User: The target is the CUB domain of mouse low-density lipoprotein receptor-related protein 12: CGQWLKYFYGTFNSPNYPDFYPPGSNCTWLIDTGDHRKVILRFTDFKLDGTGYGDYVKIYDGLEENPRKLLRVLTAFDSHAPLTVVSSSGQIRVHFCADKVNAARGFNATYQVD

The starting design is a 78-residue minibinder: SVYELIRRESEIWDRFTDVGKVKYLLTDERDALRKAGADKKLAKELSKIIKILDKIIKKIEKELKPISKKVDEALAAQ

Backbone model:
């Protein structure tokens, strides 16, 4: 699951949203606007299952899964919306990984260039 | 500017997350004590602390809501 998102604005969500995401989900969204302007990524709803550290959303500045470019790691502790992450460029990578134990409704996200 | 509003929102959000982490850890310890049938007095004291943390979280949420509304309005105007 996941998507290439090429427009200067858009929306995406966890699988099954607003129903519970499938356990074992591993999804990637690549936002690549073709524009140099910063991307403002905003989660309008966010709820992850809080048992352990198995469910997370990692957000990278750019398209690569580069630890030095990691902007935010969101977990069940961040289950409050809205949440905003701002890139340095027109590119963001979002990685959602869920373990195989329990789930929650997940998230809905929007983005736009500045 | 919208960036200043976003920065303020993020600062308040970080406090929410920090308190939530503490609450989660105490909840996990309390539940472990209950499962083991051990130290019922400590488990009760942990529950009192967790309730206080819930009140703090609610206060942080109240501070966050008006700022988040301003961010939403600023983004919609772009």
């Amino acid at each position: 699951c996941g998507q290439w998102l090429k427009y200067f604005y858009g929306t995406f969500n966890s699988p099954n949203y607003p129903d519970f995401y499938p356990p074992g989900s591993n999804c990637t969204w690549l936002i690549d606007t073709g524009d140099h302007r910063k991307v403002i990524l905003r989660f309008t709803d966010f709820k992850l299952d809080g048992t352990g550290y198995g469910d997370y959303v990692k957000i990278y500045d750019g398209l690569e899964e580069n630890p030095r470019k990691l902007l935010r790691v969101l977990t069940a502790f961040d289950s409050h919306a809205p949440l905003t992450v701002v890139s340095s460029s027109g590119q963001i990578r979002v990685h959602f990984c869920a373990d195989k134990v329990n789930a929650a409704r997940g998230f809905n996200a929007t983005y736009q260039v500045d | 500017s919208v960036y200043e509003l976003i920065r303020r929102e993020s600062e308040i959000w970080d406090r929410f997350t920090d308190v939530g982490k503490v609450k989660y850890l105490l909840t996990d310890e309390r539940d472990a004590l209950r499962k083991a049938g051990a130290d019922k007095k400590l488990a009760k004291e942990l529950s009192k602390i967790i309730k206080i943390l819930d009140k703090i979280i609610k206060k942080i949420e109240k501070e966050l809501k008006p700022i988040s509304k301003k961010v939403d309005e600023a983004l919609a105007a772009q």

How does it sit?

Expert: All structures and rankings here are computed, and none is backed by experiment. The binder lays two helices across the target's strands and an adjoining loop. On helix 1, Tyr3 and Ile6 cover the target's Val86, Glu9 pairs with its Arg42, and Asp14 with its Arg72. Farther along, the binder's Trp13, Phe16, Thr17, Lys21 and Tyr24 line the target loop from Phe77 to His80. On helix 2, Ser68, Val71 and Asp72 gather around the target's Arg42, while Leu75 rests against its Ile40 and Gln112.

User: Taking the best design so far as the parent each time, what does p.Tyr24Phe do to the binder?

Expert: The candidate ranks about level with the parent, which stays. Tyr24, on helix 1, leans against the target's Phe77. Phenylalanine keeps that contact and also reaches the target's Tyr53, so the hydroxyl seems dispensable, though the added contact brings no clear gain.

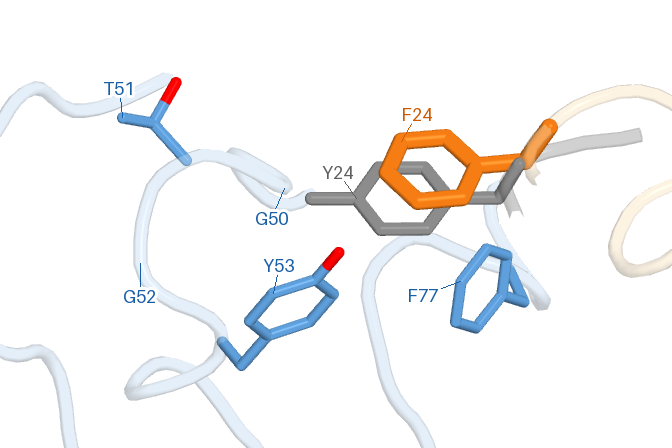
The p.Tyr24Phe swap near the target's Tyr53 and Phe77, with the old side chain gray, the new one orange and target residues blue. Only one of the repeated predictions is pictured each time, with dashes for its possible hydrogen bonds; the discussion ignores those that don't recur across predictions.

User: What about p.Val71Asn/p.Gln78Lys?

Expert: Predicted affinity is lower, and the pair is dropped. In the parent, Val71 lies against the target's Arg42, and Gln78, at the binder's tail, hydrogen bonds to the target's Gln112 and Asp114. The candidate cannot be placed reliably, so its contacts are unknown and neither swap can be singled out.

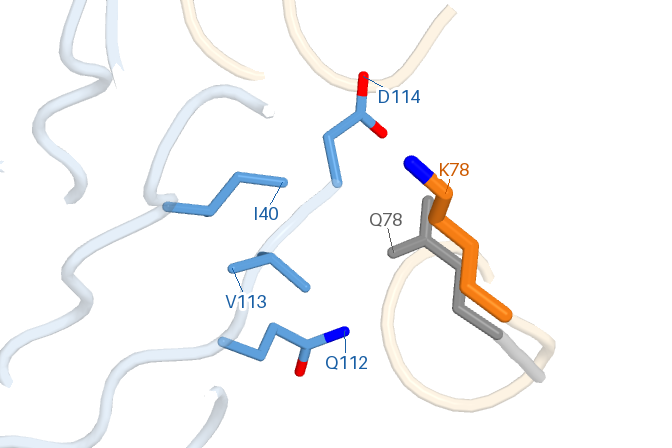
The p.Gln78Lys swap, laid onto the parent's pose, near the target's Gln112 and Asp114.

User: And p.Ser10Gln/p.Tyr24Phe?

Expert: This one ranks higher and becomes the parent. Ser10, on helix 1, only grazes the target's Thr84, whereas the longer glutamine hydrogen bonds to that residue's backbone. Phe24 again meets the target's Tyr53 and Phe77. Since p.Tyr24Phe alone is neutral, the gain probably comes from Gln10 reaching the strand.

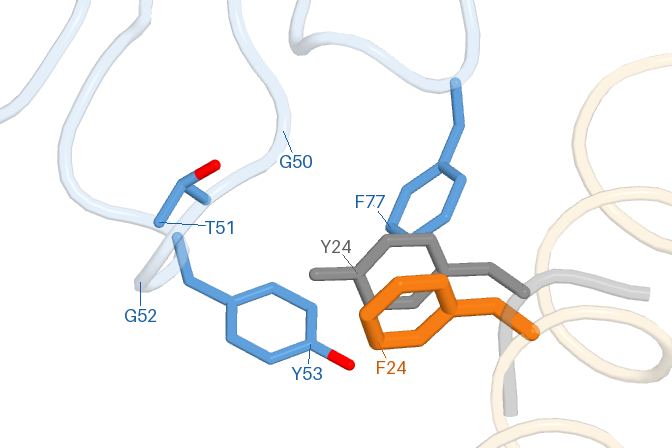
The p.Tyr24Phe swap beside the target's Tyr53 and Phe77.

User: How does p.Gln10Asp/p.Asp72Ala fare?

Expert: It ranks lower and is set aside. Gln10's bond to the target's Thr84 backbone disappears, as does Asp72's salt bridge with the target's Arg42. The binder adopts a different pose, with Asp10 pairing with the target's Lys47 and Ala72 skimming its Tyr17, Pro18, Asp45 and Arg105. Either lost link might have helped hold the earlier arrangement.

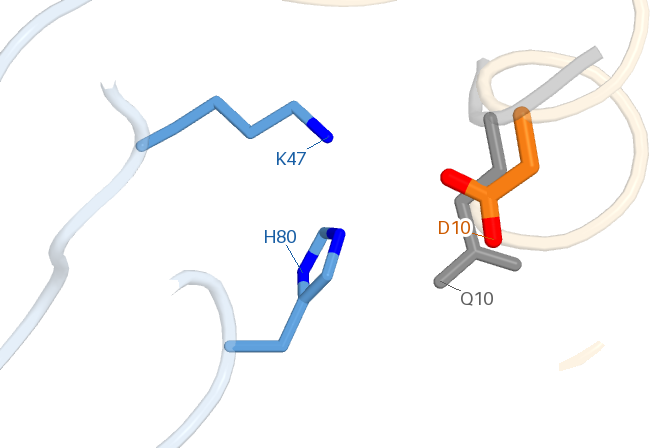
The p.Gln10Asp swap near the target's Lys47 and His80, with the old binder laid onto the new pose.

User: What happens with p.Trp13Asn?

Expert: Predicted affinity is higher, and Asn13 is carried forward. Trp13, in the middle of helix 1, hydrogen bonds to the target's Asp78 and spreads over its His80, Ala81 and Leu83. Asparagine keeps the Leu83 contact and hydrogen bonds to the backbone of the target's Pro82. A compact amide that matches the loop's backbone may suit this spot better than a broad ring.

━━━━━━

◆ **PROMPT**: Please transcribe the data above without changes, from its first line to its "structure tokens, strides" line, and leave out anything past that.

◆ **WRITTEN ANSWER**:
User: The target is the CUB domain of mouse low-density lipoprotein receptor-related protein 12: CGQWLKYFYGTFNSPNYPDFYPPGSNCTWLIDTGDHRKVILRFTDFKLDGTGYGDYVKIYDGLEENPRKLLRVLTAFDSHAPLTVVSSSGQIRVHFCADKVNAARGFNATYQVD

The starting design is a 78-residue minibinder: SVYELIRRESEIWDRFTDVGKVKYLLTDERDALRKAGADKKLAKELSKIIKILDKIIKKIEKELKPISKKVDEALAAQ

Backbone model:
């Protein structure tokens, strides 16, 4: 699951949203606007299952899964919306990984260039 | 500017997350004590602390809501 998102604005969500995401989900969204302007990524709803550290959303500045470019790691502790992450460029990578134990409704996200 | 509003929102959000982490850890310890049938007095004291943390979280949420509304309005105007 996941998507290439090429427009200067858009929306995406966890699988099954607003129903519970499938356990074992591993999804990637690549936002690549073709524009140099910063991307403002905003989660309008966010709820992850809080048992352990198995469910997370990692957000990278750019398209690569580069630890030095990691902007935010969101977990069940961040289950409050809205949440905003701002890139340095027109590119963001979002990685959602869920373990195989329990789930929650997940998230809905929007983005736009500045 | 919208960036200043976003920065303020993020600062308040970080406090929410920090308190939530503490609450989660105490909840996990309390539940472990209950499962083991051990130290019922400590488990009760942990529950009192967790309730206080819930009140703090609610206060942080109240501070966050008006700022988040301003961010939403600023983004919609772009």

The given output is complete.